#12. The Expurgation of Science and the Science of Expurgating
Amphitheatre 1.3.34, C1 Building, Faculdade de Ciências da Universidade de Lisboa (upd. on Nov. 28)
18 December 2018 · 18h30
Abstract
During the sixteenth and seventeenth centuries, the Portuguese Inquisition was responsible for the publication of the Index Librorum Prohibitorum and for ascertaining its actual implementation in the Portuguese empire. Throughout the centuries, the criteria for censorship was subject to very few changes. In the case of science books and authors, the Portuguese Index condemned some works of medicine, natural philosophy, astrology, and divinatory arts. By examining the material evidence of censorship’s mechanisms in the collection of the Portuguese National Library, this paper reveals the processes and effectiveness of expurgation and highlights the differences between what inquisitors wrote in the Index and what others put into practice.
About the speaker
Francisco Malta Romeiras works at the Department of History and Philosophy of Science at the University of Lisbon. His research interests include the history of science in Portugal, the history of Jesuit science and education, and the history of book censorship.
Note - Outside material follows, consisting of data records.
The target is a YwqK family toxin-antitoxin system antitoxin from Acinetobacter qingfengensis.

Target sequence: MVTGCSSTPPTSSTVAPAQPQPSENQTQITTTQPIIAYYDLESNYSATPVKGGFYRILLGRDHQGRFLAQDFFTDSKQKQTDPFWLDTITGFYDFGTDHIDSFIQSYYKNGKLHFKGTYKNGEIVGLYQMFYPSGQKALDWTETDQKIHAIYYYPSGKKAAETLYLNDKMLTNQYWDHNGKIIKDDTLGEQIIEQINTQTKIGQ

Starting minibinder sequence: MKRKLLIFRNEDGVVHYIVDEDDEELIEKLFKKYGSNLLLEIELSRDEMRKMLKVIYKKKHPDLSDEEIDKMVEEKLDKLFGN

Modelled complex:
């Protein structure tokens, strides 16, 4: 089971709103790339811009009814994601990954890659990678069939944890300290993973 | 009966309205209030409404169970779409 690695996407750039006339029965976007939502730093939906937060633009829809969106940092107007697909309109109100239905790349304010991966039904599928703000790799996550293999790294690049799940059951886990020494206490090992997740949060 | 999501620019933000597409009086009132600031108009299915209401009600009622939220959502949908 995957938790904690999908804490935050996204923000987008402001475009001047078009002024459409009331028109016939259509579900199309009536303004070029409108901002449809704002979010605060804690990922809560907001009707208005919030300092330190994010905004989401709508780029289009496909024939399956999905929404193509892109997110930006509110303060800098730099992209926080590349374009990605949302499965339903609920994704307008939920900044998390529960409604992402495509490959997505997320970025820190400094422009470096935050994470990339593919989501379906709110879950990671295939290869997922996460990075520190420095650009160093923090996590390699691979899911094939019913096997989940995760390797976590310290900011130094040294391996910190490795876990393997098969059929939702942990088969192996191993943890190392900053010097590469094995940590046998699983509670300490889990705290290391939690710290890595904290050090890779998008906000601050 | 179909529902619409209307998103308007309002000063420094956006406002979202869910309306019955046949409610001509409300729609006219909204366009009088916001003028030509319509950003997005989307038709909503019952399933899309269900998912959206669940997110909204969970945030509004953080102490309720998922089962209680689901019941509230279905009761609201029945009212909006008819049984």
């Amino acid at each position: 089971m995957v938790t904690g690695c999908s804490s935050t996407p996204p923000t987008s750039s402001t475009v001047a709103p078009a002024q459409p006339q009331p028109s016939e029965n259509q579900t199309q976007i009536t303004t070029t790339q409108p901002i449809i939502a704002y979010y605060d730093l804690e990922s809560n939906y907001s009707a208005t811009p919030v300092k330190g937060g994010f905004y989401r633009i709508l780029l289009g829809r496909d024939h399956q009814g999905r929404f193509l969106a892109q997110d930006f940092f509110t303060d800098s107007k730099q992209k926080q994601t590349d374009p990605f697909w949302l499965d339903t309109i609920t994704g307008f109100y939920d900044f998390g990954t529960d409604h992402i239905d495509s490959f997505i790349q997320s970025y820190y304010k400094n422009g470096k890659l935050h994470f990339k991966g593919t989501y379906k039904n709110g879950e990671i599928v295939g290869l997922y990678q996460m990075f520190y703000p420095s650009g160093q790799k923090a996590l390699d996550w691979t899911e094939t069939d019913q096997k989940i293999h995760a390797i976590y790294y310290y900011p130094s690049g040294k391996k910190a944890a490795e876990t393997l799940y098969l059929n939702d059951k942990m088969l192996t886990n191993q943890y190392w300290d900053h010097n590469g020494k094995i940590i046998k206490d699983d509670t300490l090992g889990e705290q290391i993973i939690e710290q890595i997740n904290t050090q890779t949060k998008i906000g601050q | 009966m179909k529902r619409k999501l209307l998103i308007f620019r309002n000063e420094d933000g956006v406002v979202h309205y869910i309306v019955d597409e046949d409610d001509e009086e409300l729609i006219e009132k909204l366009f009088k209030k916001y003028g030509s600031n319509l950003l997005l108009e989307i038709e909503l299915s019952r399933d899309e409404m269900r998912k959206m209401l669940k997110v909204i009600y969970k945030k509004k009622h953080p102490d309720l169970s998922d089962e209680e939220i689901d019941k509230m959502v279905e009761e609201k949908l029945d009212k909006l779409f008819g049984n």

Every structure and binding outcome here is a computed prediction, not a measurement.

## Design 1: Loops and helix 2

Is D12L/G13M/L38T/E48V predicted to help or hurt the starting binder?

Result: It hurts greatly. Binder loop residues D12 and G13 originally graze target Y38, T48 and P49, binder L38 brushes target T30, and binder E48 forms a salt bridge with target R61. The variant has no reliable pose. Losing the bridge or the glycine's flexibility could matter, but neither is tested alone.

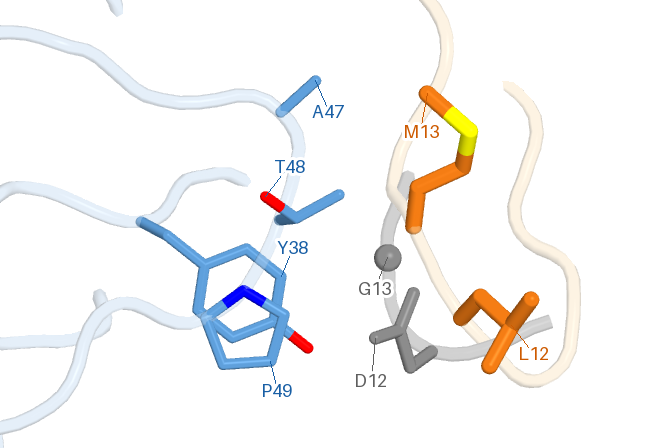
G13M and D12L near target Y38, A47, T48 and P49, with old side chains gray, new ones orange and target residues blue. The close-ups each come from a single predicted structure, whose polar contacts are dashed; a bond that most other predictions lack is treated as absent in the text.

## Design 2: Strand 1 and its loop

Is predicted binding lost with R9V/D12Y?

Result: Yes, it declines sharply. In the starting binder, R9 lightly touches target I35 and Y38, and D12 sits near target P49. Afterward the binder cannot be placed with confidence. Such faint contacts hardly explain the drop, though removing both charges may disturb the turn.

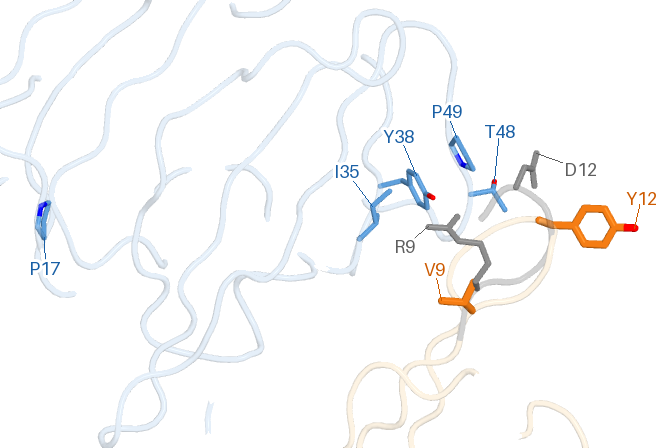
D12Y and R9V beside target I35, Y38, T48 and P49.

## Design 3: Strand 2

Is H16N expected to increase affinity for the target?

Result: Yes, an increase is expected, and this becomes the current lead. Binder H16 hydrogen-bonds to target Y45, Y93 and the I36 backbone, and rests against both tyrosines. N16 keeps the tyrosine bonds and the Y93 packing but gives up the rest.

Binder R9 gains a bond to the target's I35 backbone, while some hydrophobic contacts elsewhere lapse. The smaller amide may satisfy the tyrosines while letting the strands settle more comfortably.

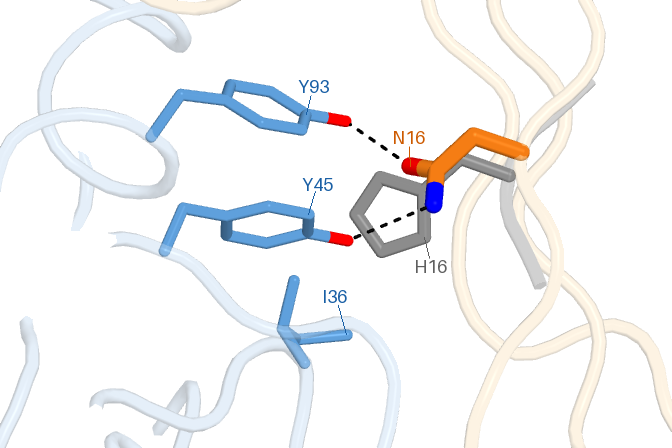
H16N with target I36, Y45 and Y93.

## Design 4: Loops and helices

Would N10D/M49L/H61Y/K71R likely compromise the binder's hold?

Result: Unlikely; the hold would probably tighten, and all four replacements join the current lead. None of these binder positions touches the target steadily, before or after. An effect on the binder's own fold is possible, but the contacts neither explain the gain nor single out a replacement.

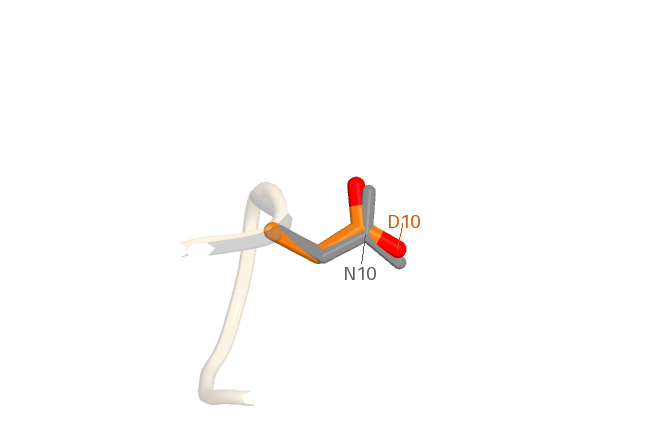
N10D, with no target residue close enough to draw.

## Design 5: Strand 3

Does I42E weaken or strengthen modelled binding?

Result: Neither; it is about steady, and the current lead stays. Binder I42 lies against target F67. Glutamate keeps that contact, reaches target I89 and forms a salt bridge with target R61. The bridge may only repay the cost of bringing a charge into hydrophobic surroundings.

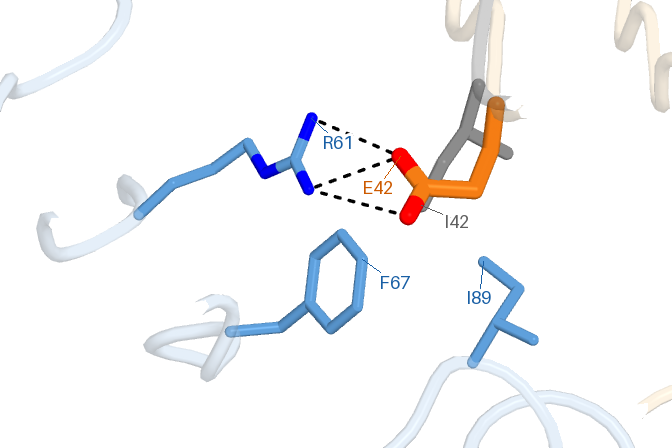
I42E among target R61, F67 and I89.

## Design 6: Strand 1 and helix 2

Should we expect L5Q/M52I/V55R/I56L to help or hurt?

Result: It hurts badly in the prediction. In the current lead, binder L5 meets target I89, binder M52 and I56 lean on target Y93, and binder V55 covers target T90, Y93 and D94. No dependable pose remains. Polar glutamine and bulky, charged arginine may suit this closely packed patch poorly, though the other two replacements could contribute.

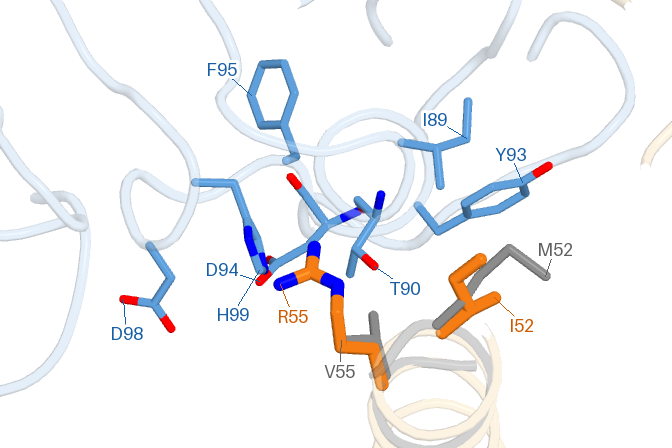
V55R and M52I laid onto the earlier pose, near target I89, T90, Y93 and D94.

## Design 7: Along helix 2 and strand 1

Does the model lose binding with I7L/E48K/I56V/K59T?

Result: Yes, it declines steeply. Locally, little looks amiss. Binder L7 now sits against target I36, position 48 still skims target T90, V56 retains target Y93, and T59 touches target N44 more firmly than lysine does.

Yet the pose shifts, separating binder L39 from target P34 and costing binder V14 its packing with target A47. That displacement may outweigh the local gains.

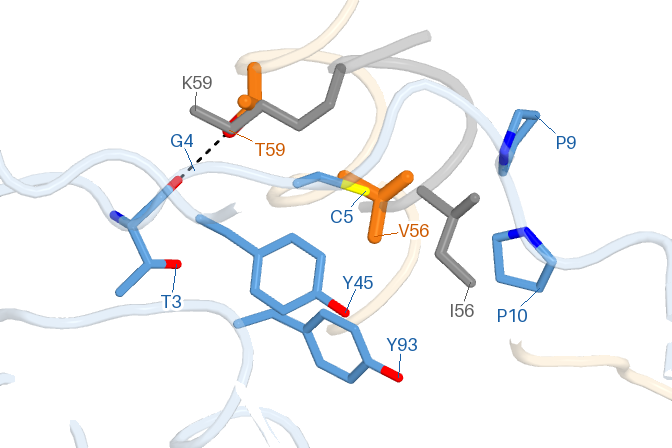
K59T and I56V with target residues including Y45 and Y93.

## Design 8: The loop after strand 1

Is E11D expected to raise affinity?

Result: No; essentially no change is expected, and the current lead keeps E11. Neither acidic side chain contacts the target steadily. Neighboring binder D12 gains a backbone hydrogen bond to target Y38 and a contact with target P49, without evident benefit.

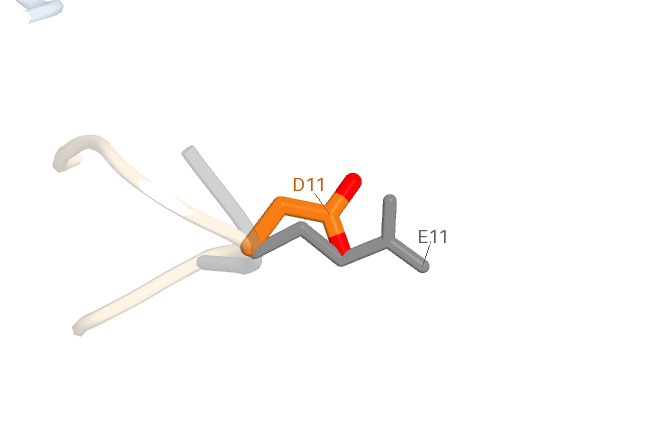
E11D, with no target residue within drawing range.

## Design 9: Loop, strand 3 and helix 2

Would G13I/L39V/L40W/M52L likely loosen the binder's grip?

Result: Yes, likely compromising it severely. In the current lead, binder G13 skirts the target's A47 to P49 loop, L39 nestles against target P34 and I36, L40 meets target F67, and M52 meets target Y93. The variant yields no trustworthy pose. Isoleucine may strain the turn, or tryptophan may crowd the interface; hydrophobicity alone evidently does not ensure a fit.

Former Senior Research Fellow at the Institute for Advanced Jesuit Studies, Boston College, he has been working on the publication of a monograph on Jesuit science and education in modern Portugal entitled Jesuits and the Book of Nature. His works have appeared in History of Science, Journal of the History of Science and Technology, Archivum Historicum Societatis Iesu, Journal of Jesuit Studies, and Brotéria. Recently, he edited with Henrique Leitão the selected works of the molecular geneticist and Jesuit scientist Luís Archer: Obra selecta do Padre Luís Archer, S.J., 4 vols. (Lisbon: Fundação Calouste Gulbenkian, 2015–2017) and published an illustrated history of the Jesuits in Portugal after their official return in 1858: Jesuítas em Portugal depois de Pombal. História ilustrada (Cascais: Lucerna, 2018). Currently, most of his time is spent on a project on the circulation and censorship of scientific books in the sixteenth and seventeenth centuries. He has been serving as a member of the editorial board of the Jesuit journal Brotéria since 2013.